PROBLEM
Reproduce everything from the line that contains "All structures and" down to the line that contains "## Light CDR1 and heavy CDR3" in the listing below, word for word and nothing more. Leave the pictures out.

━━━━

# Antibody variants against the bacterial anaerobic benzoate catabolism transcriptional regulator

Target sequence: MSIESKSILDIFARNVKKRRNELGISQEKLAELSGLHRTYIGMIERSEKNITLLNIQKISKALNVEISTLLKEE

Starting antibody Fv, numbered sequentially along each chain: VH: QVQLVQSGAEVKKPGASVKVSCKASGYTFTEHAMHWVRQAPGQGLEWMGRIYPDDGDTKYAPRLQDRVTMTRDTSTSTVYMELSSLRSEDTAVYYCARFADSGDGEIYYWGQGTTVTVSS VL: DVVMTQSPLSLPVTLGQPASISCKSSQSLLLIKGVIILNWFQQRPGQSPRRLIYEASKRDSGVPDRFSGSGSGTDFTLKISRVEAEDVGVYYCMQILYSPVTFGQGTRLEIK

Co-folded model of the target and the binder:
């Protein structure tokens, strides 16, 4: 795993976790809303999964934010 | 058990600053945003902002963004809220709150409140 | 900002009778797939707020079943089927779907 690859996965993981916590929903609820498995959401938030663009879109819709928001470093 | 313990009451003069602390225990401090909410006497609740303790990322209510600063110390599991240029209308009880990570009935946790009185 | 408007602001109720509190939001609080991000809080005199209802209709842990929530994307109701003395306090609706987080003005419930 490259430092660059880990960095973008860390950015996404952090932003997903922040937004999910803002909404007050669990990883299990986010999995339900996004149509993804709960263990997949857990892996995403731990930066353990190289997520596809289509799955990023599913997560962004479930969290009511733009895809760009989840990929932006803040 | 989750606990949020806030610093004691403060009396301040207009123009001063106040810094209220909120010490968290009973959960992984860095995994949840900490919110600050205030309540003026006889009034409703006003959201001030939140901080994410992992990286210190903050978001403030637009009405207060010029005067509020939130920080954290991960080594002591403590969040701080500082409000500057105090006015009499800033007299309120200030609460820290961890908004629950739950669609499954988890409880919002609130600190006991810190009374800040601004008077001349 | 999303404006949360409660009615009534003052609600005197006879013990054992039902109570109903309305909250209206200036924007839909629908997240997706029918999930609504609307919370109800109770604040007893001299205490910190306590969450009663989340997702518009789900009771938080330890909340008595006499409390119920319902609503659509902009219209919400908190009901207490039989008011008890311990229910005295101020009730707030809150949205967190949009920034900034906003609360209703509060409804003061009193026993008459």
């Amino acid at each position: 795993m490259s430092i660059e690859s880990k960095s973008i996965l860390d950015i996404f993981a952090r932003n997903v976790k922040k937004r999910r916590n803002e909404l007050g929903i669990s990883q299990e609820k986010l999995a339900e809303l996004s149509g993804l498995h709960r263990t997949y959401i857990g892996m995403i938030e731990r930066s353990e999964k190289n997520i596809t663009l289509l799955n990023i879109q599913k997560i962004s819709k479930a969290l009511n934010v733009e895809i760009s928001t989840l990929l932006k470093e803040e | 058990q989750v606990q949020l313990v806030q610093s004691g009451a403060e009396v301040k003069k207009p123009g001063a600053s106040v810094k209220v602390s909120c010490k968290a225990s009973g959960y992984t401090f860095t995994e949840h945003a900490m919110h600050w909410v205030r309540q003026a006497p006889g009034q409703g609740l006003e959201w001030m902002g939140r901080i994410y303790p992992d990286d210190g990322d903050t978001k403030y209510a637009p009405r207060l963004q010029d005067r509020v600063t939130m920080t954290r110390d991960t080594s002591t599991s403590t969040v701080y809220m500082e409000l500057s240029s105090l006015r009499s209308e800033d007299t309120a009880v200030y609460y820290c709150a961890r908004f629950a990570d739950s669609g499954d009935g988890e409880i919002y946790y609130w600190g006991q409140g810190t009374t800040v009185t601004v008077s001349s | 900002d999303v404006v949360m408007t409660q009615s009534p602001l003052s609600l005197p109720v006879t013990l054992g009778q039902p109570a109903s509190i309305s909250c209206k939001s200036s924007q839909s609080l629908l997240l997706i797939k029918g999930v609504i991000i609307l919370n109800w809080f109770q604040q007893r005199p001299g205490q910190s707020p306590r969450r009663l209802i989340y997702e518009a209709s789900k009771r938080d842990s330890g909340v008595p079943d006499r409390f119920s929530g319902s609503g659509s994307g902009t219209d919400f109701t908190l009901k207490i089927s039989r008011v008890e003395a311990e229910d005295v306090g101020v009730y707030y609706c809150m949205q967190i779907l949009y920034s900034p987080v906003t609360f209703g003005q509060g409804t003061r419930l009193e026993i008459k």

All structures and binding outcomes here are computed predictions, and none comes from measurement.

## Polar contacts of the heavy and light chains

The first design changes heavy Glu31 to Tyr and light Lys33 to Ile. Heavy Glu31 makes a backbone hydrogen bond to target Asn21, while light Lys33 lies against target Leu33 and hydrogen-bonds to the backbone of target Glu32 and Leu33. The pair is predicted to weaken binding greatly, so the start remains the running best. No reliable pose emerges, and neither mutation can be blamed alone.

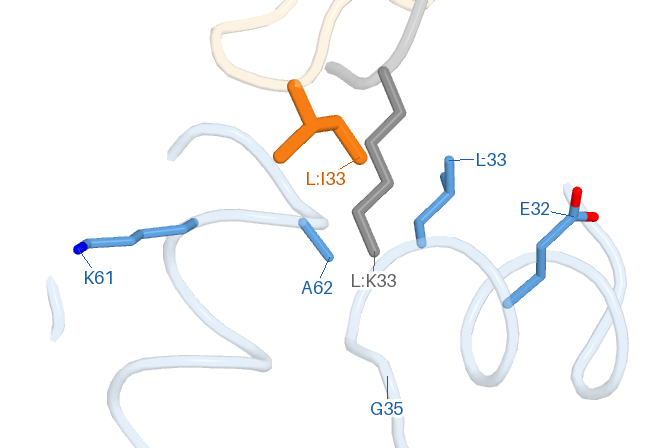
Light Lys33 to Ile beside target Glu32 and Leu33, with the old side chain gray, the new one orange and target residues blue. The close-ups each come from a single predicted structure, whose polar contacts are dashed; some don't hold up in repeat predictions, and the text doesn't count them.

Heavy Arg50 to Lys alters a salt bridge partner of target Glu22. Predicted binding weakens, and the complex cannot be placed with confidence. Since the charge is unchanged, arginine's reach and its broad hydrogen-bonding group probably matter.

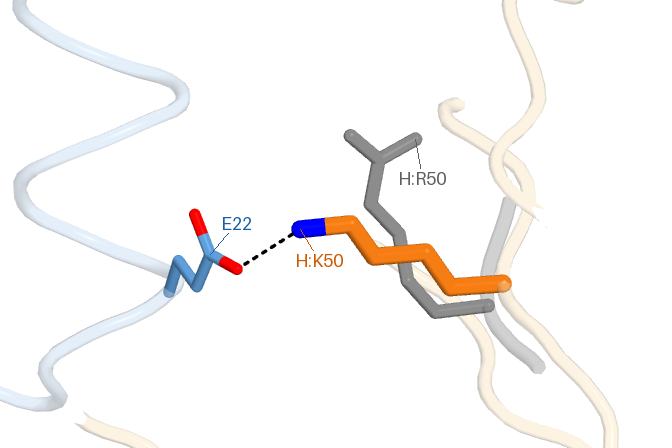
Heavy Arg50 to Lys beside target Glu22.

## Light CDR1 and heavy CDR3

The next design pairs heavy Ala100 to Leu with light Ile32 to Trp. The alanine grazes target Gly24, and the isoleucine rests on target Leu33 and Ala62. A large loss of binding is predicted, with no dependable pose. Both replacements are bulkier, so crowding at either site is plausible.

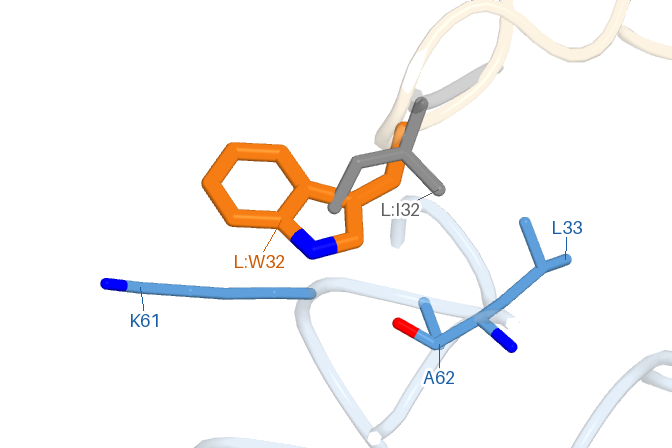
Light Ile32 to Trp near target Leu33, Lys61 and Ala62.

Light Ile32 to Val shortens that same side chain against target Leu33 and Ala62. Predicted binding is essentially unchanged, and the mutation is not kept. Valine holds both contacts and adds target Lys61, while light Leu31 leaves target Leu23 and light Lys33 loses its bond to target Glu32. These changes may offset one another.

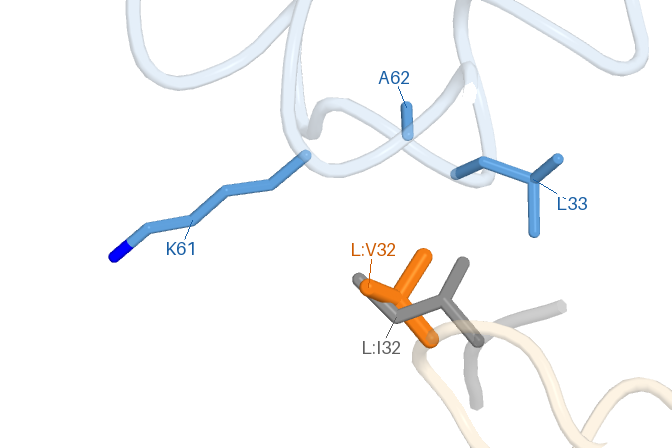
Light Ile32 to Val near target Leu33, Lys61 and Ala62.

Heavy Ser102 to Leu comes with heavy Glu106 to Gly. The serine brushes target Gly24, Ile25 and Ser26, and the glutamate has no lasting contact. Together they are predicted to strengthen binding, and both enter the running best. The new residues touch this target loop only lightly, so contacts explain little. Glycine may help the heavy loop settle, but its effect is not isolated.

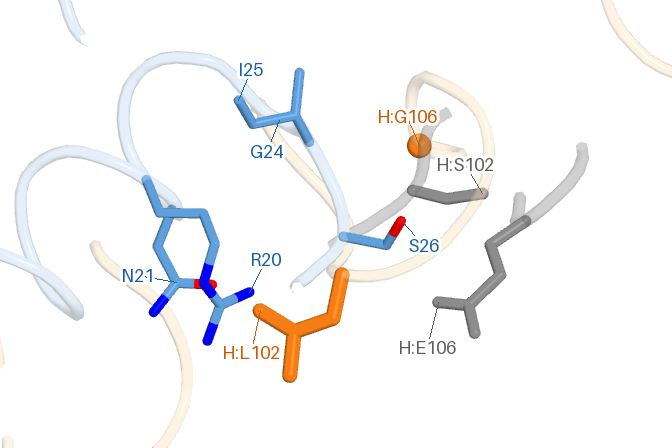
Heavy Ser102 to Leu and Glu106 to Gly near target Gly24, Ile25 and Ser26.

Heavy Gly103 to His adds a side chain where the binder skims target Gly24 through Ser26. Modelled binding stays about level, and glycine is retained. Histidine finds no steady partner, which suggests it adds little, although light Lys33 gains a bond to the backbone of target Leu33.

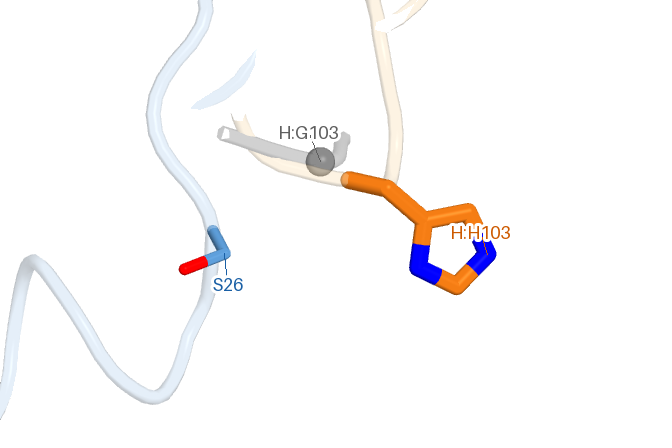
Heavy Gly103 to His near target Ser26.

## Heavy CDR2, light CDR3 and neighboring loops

━━━━

RESPONSE TO THIS EXERCISE
All structures and binding outcomes here are computed predictions, and none comes from measurement.

## Polar contacts of the heavy and light chains

The first design changes heavy Glu31 to Tyr and light Lys33 to Ile. Heavy Glu31 makes a backbone hydrogen bond to target Asn21, while light Lys33 lies against target Leu33 and hydrogen-bonds to the backbone of target Glu32 and Leu33. The pair is predicted to weaken binding greatly, so the start remains the running best. No reliable pose emerges, and neither mutation can be blamed alone.

Light Lys33 to Ile beside target Glu32 and Leu33, with the old side chain gray, the new one orange and target residues blue. The close-ups each come from a single predicted structure, whose polar contacts are dashed; some don't hold up in repeat predictions, and the text doesn't count them.

Heavy Arg50 to Lys alters a salt bridge partner of target Glu22. Predicted binding weakens, and the complex cannot be placed with confidence. Since the charge is unchanged, arginine's reach and its broad hydrogen-bonding group probably matter.

Heavy Arg50 to Lys beside target Glu22.

## Light CDR1 and heavy CDR3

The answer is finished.